<<<<

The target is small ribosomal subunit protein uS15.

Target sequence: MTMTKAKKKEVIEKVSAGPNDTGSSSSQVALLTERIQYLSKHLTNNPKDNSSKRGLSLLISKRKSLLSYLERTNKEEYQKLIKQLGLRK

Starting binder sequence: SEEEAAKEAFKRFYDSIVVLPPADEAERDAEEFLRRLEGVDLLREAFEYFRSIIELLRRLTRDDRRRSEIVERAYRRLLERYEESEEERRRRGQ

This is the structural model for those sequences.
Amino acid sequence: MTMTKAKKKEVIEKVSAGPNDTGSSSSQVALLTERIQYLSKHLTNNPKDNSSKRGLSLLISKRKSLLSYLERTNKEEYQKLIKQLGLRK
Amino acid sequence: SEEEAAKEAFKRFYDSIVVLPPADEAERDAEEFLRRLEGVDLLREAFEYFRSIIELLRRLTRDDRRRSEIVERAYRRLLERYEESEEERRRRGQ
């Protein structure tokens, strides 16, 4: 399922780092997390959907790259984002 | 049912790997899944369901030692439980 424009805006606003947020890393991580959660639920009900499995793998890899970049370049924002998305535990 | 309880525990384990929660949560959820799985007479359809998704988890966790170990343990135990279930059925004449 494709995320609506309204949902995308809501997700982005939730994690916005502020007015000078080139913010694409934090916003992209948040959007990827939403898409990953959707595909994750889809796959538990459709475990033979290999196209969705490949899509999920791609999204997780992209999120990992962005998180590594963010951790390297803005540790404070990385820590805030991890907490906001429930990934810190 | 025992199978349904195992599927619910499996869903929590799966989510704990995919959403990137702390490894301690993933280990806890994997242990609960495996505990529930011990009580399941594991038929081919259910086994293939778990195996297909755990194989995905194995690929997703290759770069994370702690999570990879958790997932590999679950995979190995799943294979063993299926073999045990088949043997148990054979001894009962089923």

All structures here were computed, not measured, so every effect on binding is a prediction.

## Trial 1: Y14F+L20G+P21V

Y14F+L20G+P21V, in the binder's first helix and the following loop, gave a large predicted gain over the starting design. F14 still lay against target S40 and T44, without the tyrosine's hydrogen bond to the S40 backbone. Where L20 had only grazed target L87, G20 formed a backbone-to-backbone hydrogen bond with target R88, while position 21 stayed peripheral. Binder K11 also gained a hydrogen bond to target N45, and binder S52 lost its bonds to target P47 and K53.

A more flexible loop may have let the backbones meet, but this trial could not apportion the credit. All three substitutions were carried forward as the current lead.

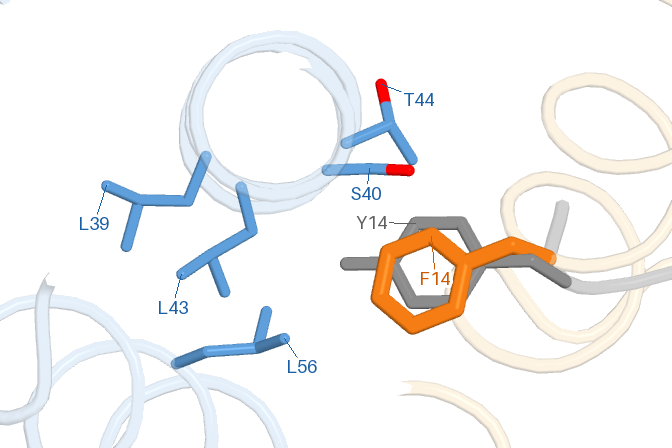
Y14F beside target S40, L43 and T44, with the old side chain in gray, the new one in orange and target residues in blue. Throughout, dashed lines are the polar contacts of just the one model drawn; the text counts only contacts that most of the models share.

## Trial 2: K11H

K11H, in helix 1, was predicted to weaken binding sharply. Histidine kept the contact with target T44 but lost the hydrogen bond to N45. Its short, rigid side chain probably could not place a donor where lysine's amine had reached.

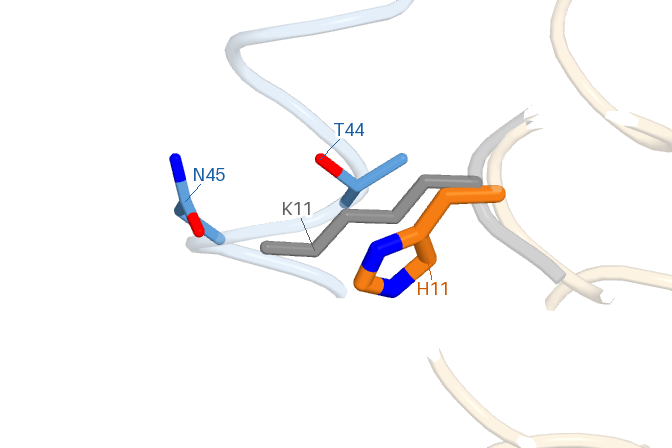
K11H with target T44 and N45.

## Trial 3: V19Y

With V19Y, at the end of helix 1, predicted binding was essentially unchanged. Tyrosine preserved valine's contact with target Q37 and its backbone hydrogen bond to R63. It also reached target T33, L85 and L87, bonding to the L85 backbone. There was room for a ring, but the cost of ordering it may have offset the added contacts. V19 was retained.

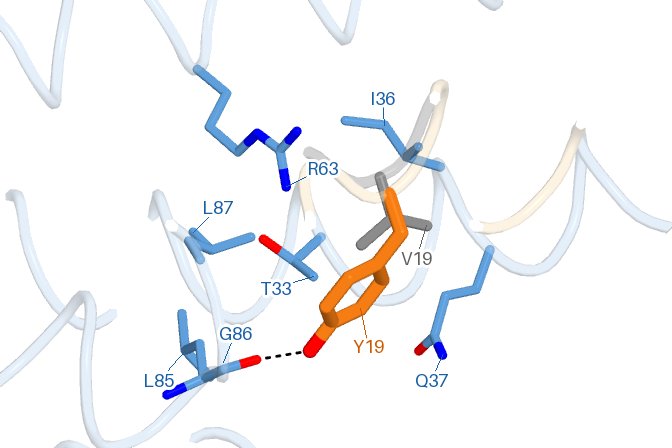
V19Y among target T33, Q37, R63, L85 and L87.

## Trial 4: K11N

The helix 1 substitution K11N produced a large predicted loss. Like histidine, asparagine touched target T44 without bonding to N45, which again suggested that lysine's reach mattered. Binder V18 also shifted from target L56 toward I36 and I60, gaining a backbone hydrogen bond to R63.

>>>>

— DIRECTIONS —
Please copy all lines of the listing in which the string "MTMTKAKKKEVIEKVSAGPNDTGSSSSQVALLTERIQYLSKHLTNNPKDNSSKRGLSLLISKRKSLLSYLERTNKEEYQKLIKQLGLRK" occurs.

— TASK RESULT —
Target sequence: MTMTKAKKKEVIEKVSAGPNDTGSSSSQVALLTERIQYLSKHLTNNPKDNSSKRGLSLLISKRKSLLSYLERTNKEEYQKLIKQLGLRK
Amino acid sequence: MTMTKAKKKEVIEKVSAGPNDTGSSSSQVALLTERIQYLSKHLTNNPKDNSSKRGLSLLISKRKSLLSYLERTNKEEYQKLIKQLGLRK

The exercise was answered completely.